You have to go out . Remember flat spells? Remember how it feels after 2 weeks of weak surf? Remember how you crave the Ocean’s energy? There it is. Right out front, right now. Fill your Vision bank. You’ll wish you had this much swell come July. Nothing gold can stay. It will go flat again. The long range forecast will go quiet. And you’ll be left with nothing but the memories of pumping El Nino surf. Always take advantage of swell when it hits your local shore. 

Solid.
Solid.

-KS

Cold, Wet, Sandy Wetsuits at Dawn. 

Dawn patrol. 37 degrees at 5:30am. Wind chill a few degrees colder. Coffee. Numerous layers of clothing. Out the door with towel, fins and…damn it! Forgot to rinse and dry the wetsuit after last evening’s session.
The wetsuit is sandy and it’s wet and very cold :-/

Pull up to the spot, too dark to see, but can feel and hear a building swell.  Stand in the biting, offshore wind with the boys. Chugging coffee. Cracking jokes. Try to hide from the wind. Retain some body heat. 

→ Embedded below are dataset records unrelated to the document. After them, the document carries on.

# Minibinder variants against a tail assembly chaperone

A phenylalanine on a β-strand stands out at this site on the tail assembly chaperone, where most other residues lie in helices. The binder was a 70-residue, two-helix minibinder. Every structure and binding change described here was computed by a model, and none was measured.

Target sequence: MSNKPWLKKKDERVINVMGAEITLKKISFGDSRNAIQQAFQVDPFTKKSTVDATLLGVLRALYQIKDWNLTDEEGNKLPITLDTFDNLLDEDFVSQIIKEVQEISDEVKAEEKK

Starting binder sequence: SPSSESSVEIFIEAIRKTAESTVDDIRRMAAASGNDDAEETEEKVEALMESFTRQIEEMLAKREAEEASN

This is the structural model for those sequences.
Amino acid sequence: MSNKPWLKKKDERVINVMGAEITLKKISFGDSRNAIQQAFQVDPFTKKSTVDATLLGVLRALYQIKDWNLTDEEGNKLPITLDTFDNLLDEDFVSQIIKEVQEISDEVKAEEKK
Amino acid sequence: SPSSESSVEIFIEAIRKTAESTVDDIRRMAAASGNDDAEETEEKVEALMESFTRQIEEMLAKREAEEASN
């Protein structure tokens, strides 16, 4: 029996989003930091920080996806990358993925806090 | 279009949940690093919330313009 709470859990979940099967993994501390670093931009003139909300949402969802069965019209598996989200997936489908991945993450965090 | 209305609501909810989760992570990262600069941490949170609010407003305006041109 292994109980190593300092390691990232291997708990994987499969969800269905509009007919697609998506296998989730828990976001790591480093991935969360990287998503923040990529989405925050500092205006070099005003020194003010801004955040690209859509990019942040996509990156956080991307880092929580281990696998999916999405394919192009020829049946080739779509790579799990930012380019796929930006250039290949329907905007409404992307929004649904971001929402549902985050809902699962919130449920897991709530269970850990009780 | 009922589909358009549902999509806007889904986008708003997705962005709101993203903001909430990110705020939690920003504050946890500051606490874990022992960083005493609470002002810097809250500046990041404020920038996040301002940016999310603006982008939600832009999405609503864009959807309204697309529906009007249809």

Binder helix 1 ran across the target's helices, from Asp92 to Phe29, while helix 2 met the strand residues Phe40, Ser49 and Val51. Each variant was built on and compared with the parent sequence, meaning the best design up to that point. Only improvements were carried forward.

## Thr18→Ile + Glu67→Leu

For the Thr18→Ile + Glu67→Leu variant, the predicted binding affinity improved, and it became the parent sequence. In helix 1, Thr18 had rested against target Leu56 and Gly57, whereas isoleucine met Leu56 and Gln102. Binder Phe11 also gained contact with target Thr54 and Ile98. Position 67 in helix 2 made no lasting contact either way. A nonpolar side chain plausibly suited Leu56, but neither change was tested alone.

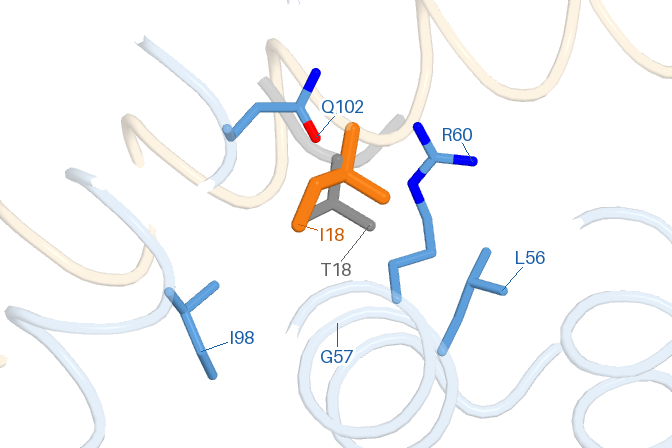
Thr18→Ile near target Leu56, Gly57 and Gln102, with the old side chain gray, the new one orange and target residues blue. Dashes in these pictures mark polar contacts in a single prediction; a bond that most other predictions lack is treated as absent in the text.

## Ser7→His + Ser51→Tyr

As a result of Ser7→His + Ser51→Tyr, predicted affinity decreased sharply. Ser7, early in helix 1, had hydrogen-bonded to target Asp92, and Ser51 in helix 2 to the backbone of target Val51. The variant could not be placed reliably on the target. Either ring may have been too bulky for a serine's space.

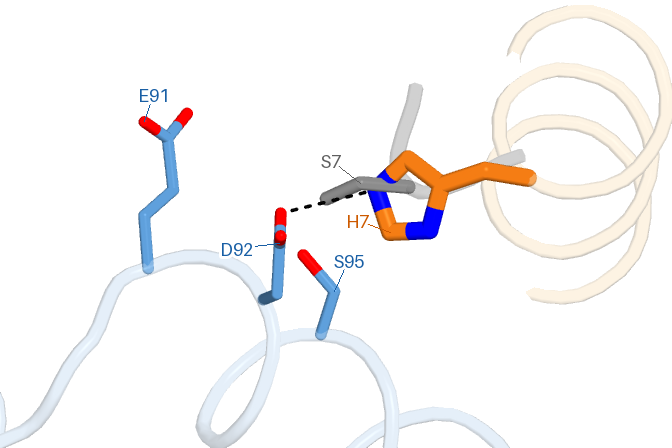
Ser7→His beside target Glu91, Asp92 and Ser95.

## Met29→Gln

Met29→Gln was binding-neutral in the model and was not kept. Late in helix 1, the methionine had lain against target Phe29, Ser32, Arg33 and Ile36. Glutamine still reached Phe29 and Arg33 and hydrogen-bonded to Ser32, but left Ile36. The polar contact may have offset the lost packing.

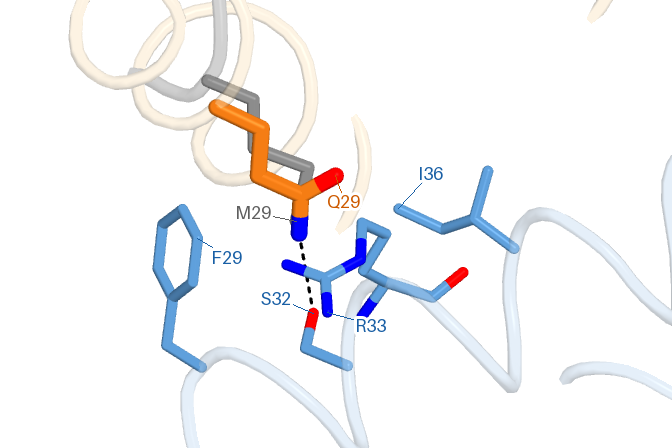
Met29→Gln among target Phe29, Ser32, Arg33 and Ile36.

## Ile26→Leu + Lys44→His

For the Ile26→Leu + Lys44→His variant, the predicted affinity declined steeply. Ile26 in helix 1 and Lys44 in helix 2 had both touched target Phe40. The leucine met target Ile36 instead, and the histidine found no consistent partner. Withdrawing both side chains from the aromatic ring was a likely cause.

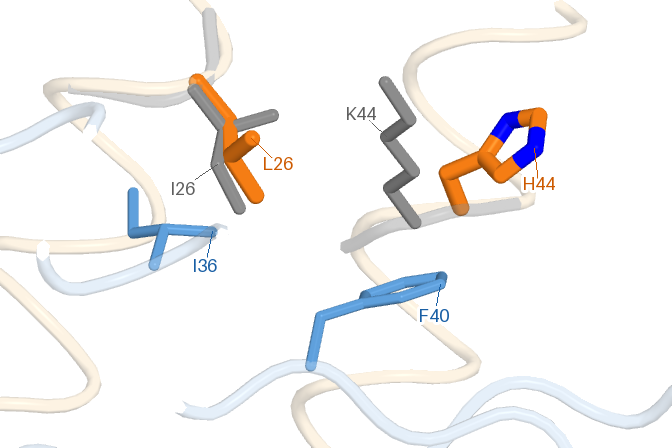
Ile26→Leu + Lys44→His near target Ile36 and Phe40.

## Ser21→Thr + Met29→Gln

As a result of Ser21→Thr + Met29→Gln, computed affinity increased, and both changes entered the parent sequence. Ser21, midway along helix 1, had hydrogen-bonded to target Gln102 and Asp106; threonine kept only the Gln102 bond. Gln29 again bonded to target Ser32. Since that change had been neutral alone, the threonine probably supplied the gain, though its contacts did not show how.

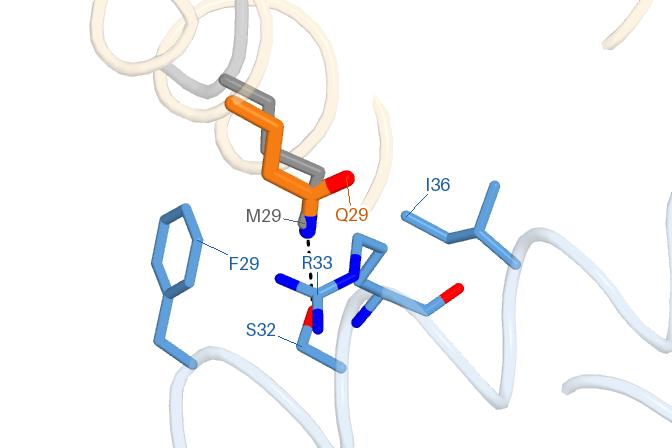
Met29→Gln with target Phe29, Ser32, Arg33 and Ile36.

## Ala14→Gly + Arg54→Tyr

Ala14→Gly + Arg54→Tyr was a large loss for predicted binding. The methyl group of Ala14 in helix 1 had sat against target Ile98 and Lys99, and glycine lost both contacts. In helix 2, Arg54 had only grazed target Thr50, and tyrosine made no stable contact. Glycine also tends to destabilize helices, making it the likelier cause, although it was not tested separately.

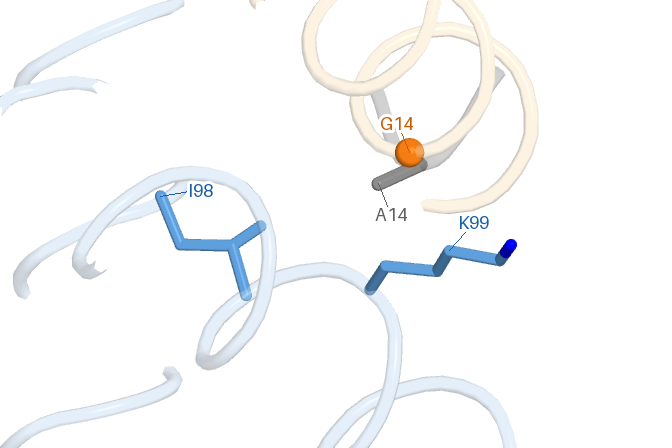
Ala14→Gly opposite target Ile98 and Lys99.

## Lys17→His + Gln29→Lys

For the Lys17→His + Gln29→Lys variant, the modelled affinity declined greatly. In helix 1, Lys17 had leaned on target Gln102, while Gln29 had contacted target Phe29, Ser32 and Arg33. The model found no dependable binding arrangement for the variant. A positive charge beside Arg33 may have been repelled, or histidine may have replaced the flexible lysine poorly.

Can't see it, but know its there.
Can’t see it, but know its there.

We’re out there, but first…the worst moment of the day. The wind has already entered the layers of clothing. But now it’s time to strip off those layers.  And enter a sandy, wet, cold wetsuit. Ugh. 

It is an important ritual. The hardship. The adversity. You want waves? Well suffer a bit first. Barefeet already becoming numb on the pavement. One leg in the wetsuit…righteous discomfort. Both legs in and try to focus on the impending waves. Revealing more skin to the wind as the top layers come off. Its cold and uncomfortable but it is Ocean time.

Lock up the truck, grab the fins and sprint down to the beach. Shivering and hooting. No time to waste, first light is approaching.  Zip up and splash……..Wooooo! “Is the water colder than last night?” “It feels colder than last night.”  Little pin pricks all over as water climbs inside the wetsuit. 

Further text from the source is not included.